London is the greenest city of its size in the world and is bursting with perfect open spaces to have a picnic. The world famous Hyde and Regents Park are great, but there’s a hidden gem in north London that is well off the beaten track—literally!
The Parkland Walk runs for four miles from Finsbury Park to Alexandra Palace, following a disused railway line, and offers an unusual and unique view of the city. Disembark at Finsbury Park tube station, head along Seven Sisters Road and then follow the western edge of the park—which runs parallel to the railway line—until you reach a footbridge. The start of the walk is opposite, beginning quite abruptly, a little higher up than would appear to make sense: the line would have crossed over the other lines below and then passed through the park roughly where you have just walked.

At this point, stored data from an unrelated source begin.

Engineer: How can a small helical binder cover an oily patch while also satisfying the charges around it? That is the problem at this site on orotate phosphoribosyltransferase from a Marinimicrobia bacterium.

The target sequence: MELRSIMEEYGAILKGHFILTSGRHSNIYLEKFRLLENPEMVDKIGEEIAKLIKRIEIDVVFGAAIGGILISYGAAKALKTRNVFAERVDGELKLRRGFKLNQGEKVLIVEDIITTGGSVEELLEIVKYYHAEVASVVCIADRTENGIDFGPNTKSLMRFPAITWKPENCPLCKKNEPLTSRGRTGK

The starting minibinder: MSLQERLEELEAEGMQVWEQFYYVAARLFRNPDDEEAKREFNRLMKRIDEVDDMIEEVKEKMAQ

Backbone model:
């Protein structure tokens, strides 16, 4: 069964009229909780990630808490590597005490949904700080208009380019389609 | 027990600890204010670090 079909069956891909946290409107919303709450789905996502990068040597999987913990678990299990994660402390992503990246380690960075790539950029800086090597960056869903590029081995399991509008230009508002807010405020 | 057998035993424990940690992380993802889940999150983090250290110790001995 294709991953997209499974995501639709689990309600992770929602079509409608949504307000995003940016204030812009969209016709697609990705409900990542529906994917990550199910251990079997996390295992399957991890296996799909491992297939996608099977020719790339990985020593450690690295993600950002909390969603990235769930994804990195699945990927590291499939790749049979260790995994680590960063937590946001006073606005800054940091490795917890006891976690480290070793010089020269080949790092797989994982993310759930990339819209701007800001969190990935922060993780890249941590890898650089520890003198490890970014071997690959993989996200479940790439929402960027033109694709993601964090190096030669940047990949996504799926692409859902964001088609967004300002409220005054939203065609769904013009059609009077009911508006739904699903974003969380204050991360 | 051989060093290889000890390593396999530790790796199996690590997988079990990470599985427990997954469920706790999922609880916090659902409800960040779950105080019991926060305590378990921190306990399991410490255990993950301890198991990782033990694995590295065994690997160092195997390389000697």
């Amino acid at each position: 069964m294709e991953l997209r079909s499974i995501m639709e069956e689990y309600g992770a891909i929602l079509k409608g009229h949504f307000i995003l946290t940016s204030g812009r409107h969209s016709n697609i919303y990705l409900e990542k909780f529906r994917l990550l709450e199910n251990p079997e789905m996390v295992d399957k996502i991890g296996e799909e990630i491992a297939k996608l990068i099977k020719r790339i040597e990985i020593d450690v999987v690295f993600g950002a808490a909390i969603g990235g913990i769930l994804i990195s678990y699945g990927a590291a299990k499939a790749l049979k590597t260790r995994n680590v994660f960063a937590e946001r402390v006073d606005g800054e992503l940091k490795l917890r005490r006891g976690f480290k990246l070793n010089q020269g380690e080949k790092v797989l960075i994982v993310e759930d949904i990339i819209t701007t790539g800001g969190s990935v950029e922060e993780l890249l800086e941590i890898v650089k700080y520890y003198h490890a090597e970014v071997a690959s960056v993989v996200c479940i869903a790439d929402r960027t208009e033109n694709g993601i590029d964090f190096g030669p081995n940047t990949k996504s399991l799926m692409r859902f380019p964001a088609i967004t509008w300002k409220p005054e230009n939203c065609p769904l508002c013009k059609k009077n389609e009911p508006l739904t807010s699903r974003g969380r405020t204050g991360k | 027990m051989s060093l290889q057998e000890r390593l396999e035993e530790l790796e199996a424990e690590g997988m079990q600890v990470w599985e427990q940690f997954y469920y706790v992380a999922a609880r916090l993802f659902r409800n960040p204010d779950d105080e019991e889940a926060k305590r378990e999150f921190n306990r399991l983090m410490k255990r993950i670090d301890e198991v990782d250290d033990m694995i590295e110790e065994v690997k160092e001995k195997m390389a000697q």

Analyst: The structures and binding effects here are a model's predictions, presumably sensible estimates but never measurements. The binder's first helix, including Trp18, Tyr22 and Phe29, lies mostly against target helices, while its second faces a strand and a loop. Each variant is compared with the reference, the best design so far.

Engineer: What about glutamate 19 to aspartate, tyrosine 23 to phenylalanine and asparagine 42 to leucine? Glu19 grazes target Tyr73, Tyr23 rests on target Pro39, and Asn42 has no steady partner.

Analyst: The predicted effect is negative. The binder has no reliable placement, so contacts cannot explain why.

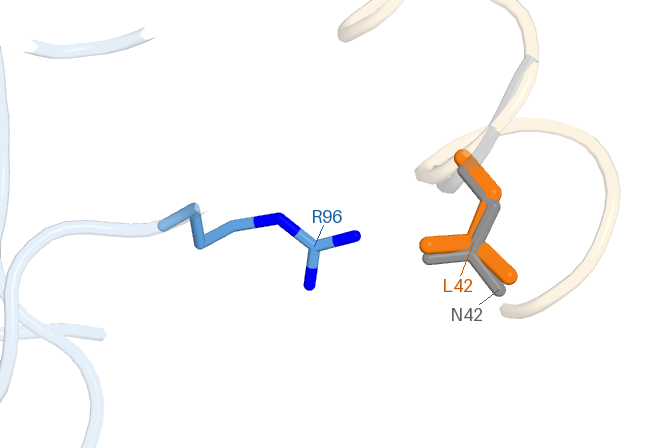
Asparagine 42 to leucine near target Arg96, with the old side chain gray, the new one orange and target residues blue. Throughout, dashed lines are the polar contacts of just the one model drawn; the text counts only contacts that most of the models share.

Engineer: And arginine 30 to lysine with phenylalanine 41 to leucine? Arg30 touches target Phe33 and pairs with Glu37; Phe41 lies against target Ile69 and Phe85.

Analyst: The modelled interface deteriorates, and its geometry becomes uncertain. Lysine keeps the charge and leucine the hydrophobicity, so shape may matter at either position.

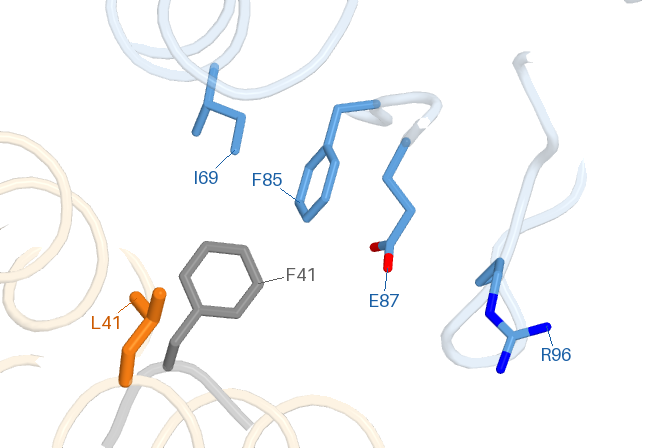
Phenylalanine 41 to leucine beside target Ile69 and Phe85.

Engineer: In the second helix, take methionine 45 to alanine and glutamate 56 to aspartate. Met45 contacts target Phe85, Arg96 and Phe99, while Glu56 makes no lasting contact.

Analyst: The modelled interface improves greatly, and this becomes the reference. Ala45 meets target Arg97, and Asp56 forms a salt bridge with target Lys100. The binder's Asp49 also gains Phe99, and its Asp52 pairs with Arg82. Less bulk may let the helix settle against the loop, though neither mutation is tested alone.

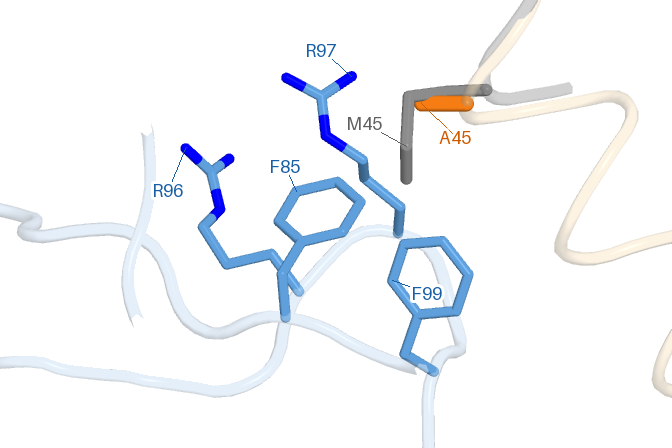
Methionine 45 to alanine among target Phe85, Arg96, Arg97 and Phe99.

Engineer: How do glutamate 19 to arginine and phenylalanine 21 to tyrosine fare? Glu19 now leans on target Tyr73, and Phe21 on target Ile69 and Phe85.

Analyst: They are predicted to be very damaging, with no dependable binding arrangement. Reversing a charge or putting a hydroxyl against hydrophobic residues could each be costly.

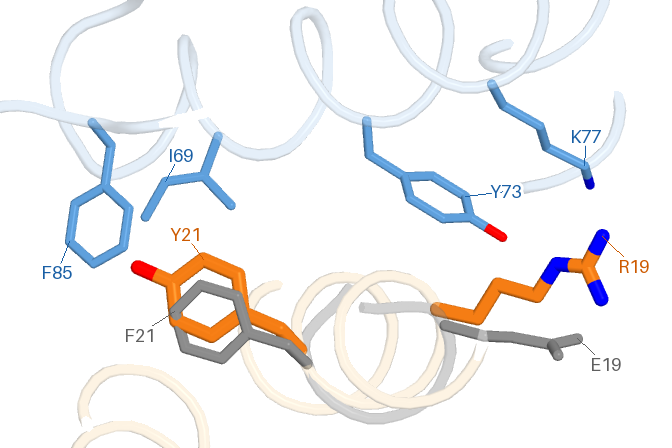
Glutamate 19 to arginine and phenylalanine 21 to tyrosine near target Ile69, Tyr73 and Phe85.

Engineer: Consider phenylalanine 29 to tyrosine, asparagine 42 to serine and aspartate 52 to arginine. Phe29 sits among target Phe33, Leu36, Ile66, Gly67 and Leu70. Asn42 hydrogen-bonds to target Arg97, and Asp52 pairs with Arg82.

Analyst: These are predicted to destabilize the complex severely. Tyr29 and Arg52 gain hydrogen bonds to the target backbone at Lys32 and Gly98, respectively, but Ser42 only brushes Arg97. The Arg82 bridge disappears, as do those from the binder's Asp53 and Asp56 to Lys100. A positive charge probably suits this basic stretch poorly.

There are well signposted access points along the route, and it’s funny to think you’re walking where trains once travelled and you can actually see what the driver saw. As you’d expect, everything is overgrown, but the path is kept clear. You really could be in the middle of the countryside.
The railway was built in 1867, but hasn’t seen a passenger train for more than 50 years since the steam trains stopped in 1954. The line, known as ‘Northern Heights’, was open for freight traffic until 1971 and 13 years later the tracks were removed and the path was renamed Parkland Walk, the longest and flattest local nature reserve in London.
The low autumn sunlight shooting between the trees and brick structures provides a beautiful backdrop to the gently winding route. Street art and graffiti is visible along most of the path, and some weird and wonderful sculptures jump out of the walls when you least expect it—particularly the ‘Spriggan’, by local artist Marilyn Collins. Urban myth suggests it depicts the supernatural creature that picked off walkers in Stephen King’s horror story Crouch End, but don’t let that put you off!
The narrow strip of woodland and miniature meadows dissects residential streets and is home to 22 species of butterfly, hedgehogs, glow-worms, and foxes. You’ll also discover patches of acid grassland, the ideal habitat for a colourful range of grasshoppers and the rare field cricket.
Most of the walk’s tunnels are closed, but a few arches remain, draped in various foliage and plants, providing an autumnal palette of colours all year round. Once you’ve meandered past a large disused substation and a series of more arches, the path heads underneath a row of roads to reach the disused Crouch End station, your picnic destination!
The two platforms are a truly unique setting for a capital city lunch.